═════ INPUT DATA

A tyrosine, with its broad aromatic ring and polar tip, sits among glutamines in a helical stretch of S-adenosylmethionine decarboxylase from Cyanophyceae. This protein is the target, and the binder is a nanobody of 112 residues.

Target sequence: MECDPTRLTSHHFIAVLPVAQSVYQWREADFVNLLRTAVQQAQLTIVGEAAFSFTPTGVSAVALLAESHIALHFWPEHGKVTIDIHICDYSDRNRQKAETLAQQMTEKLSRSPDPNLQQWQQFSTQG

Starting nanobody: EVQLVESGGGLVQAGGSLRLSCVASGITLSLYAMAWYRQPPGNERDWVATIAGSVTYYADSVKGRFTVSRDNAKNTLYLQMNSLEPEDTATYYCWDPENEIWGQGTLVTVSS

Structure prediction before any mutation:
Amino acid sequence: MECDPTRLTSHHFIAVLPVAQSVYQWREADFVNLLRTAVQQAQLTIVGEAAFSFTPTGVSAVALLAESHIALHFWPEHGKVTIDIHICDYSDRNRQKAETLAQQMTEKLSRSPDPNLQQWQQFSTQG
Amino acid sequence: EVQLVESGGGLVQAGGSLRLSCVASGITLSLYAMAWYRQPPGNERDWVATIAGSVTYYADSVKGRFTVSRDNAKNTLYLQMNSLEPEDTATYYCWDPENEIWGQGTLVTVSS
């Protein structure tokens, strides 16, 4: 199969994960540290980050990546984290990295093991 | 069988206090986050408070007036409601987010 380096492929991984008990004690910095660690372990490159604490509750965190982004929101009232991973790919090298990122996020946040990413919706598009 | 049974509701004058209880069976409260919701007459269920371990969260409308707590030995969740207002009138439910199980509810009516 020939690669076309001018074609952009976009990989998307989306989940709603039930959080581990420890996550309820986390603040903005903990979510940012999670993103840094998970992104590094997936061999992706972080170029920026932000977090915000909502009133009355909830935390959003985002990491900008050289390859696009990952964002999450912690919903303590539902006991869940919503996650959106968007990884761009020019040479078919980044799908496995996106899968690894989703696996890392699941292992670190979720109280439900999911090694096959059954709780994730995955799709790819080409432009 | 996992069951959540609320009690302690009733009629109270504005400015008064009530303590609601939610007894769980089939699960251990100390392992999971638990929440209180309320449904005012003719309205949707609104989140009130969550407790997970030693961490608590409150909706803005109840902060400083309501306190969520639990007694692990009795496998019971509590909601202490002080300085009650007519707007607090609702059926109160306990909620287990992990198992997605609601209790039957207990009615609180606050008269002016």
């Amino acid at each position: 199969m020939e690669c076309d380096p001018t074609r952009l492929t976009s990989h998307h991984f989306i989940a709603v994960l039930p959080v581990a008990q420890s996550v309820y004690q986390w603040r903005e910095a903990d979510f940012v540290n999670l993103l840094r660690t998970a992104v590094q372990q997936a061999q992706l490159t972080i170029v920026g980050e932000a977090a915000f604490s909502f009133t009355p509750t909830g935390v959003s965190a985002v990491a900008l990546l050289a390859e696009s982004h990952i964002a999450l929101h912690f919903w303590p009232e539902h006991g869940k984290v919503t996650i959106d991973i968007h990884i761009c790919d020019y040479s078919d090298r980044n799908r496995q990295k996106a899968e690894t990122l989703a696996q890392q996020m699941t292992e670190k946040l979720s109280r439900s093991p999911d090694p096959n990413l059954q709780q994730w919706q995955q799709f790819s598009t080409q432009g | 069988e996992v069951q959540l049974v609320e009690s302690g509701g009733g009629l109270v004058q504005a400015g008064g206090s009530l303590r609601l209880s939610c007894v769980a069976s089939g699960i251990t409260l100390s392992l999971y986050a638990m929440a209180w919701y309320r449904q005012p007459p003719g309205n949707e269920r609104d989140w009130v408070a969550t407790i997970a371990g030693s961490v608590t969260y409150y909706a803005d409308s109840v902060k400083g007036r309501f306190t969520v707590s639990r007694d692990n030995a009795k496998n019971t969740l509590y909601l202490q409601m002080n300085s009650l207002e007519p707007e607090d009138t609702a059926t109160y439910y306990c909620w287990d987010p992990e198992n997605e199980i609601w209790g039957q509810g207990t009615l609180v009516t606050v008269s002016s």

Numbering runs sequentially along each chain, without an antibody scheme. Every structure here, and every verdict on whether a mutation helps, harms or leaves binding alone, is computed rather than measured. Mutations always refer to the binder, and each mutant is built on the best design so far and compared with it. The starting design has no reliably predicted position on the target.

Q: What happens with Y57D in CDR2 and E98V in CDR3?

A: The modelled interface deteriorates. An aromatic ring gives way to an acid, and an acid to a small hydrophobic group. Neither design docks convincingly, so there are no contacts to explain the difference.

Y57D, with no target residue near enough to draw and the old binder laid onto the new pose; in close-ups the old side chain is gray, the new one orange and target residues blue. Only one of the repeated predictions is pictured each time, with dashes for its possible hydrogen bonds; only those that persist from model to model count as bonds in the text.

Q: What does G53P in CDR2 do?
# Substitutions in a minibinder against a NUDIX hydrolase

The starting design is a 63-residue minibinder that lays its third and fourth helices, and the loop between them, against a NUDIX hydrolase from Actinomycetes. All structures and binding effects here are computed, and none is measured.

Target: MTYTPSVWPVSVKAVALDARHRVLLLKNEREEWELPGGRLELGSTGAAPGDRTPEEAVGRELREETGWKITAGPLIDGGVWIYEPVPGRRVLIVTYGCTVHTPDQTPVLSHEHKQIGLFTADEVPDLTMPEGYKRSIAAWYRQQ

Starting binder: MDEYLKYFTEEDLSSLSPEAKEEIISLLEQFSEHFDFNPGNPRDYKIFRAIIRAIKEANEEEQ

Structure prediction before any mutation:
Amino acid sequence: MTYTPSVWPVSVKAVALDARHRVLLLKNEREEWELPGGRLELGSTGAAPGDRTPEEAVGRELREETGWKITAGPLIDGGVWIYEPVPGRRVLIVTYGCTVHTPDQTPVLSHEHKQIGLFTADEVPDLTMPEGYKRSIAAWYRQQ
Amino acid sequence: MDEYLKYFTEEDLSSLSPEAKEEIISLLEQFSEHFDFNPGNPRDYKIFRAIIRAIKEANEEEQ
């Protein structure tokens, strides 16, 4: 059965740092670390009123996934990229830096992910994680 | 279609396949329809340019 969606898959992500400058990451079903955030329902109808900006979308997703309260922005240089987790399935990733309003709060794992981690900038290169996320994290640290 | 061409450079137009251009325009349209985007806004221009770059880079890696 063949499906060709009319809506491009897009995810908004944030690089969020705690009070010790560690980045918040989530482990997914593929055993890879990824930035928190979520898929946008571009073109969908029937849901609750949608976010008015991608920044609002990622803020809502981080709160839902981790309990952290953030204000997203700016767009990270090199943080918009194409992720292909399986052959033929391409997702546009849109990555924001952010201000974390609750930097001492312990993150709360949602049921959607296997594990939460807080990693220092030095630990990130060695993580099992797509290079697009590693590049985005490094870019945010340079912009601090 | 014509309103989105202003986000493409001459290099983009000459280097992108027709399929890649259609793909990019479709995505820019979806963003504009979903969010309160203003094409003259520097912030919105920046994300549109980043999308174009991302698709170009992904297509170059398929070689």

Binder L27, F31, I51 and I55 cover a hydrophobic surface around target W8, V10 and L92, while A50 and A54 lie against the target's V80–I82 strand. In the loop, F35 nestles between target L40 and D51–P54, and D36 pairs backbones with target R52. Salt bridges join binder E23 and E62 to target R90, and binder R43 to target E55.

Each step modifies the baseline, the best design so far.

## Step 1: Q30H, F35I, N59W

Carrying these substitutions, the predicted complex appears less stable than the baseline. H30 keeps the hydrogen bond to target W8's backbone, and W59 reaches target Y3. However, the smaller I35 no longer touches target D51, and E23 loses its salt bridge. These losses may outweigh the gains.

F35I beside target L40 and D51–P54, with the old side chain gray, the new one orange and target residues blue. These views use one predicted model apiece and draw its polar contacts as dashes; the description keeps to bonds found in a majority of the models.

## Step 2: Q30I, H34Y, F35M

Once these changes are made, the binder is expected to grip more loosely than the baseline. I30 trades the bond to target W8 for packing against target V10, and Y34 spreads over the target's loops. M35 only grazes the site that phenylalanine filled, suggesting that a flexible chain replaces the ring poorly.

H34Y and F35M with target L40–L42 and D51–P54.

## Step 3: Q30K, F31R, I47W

══════════
═════ INPUT DATA

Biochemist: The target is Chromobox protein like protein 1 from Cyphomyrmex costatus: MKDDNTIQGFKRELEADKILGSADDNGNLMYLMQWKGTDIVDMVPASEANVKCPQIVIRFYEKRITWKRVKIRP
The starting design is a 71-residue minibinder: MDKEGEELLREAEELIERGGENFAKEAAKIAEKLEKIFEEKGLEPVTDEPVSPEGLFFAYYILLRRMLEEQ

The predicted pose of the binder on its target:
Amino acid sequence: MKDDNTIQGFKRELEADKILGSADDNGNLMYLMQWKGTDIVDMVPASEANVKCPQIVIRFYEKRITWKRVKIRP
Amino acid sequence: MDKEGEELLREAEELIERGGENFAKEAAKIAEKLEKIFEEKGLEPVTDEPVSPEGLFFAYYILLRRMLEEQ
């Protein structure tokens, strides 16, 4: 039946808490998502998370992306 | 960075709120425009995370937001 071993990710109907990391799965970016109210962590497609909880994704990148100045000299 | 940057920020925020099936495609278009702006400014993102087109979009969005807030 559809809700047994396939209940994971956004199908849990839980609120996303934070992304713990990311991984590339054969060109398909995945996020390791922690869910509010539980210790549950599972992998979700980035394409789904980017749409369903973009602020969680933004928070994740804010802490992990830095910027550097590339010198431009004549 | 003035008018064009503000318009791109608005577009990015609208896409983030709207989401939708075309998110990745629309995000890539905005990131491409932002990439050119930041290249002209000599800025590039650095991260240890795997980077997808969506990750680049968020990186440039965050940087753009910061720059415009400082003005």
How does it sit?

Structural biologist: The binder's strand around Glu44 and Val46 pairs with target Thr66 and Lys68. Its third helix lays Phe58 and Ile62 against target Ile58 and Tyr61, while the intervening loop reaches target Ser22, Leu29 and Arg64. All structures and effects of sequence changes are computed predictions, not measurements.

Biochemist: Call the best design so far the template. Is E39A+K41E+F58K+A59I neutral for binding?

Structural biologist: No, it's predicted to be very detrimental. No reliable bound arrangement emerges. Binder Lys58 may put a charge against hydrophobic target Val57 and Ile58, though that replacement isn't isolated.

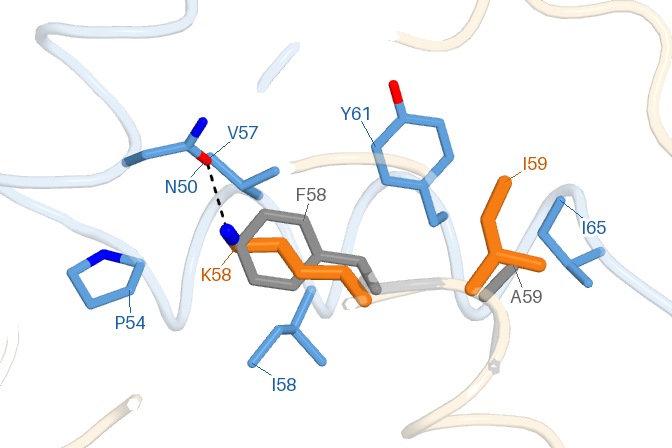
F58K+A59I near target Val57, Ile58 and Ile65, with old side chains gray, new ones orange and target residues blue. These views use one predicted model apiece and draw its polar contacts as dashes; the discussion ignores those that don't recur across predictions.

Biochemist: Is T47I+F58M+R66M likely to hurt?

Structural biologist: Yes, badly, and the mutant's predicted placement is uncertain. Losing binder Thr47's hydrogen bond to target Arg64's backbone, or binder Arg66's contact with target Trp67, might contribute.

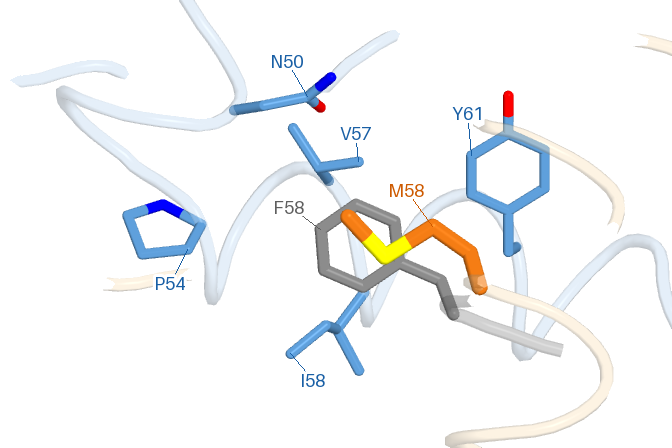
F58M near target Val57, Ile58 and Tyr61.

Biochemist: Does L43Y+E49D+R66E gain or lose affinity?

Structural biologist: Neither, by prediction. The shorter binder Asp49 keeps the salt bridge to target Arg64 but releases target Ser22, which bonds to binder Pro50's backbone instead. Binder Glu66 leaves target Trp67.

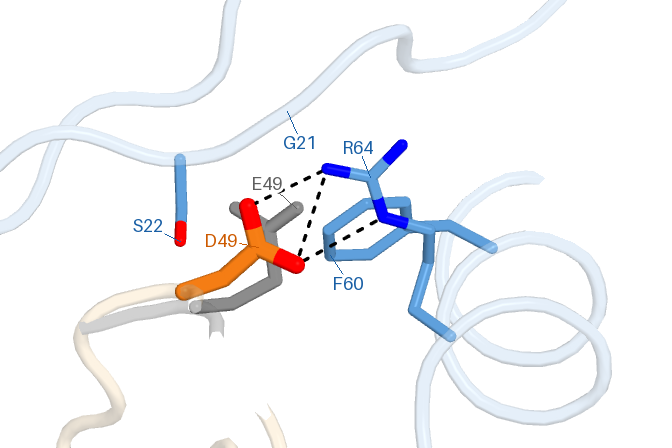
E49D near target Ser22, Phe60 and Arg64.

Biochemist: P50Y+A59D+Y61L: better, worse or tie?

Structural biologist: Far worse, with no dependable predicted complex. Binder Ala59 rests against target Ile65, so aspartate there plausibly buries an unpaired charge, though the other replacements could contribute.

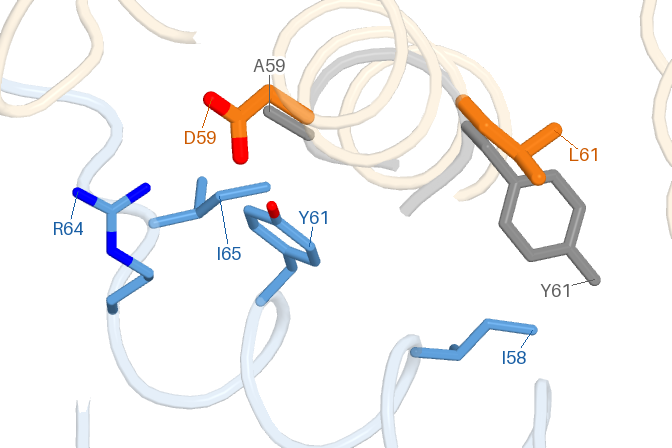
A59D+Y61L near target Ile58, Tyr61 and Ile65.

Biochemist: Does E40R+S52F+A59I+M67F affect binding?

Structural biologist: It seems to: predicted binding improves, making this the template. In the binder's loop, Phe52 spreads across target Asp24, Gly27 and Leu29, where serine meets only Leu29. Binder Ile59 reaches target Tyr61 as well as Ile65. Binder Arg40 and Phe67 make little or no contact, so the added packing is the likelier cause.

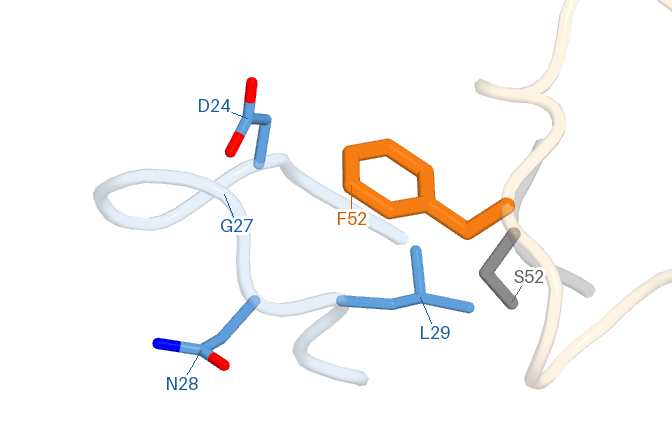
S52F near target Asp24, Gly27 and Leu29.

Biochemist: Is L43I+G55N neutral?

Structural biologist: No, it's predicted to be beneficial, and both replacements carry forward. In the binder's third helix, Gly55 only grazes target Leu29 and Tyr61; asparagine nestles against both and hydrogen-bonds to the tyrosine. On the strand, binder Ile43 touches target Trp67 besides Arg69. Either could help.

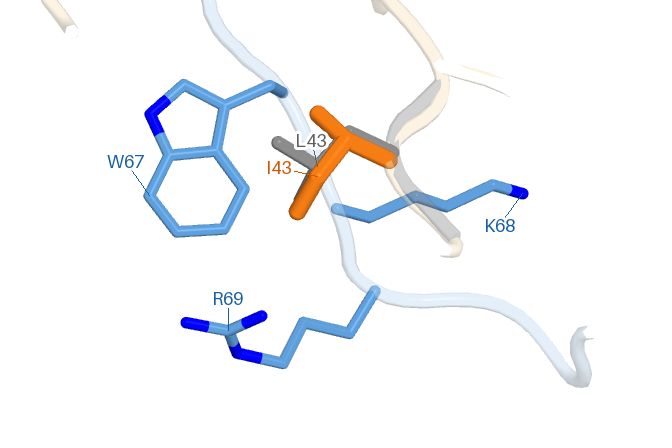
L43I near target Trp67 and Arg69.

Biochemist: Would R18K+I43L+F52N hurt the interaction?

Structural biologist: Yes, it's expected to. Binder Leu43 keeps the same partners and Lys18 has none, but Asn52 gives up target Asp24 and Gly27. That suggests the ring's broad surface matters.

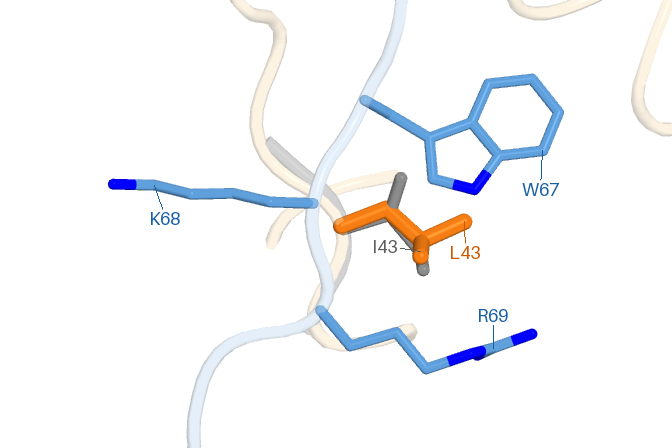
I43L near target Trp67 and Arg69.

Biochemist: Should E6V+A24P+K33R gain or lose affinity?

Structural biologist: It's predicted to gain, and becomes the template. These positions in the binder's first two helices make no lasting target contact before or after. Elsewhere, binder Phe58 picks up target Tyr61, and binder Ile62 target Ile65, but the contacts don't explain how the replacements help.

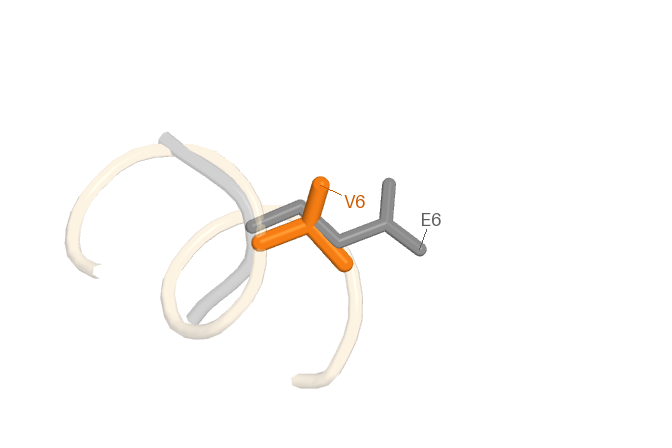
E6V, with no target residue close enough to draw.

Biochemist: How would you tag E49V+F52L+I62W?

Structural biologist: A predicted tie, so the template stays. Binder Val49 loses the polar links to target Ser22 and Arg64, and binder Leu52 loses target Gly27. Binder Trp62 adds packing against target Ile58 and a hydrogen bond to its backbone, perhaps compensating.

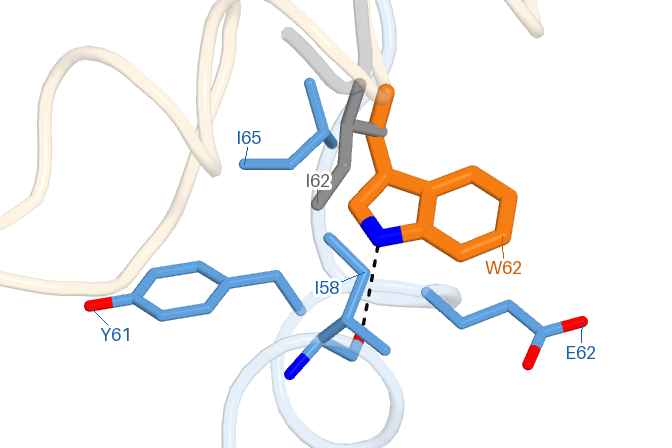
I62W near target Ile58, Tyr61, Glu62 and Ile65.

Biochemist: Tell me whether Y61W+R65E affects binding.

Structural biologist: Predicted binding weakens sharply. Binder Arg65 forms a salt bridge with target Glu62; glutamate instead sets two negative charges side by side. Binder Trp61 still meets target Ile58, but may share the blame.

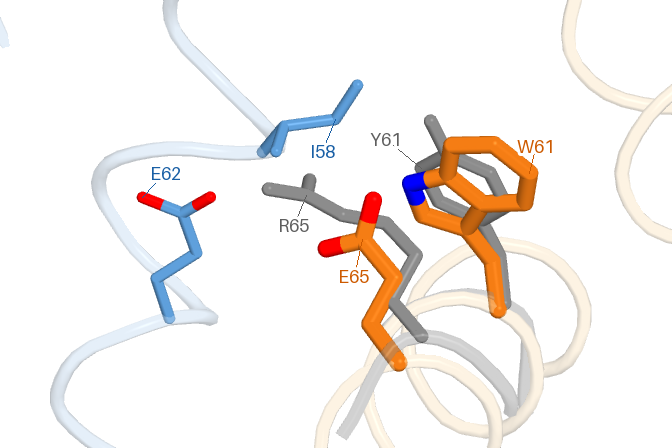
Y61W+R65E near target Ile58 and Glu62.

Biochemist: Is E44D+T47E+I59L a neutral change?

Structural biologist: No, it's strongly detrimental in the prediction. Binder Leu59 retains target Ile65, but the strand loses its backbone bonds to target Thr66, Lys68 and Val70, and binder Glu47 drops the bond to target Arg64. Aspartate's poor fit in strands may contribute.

══════════

§ YOUR OBJECTIVE
What is the number of lines in the listing that hold "lays"? Give that number and nothing more.

§ EXPECTED OUTPUT
2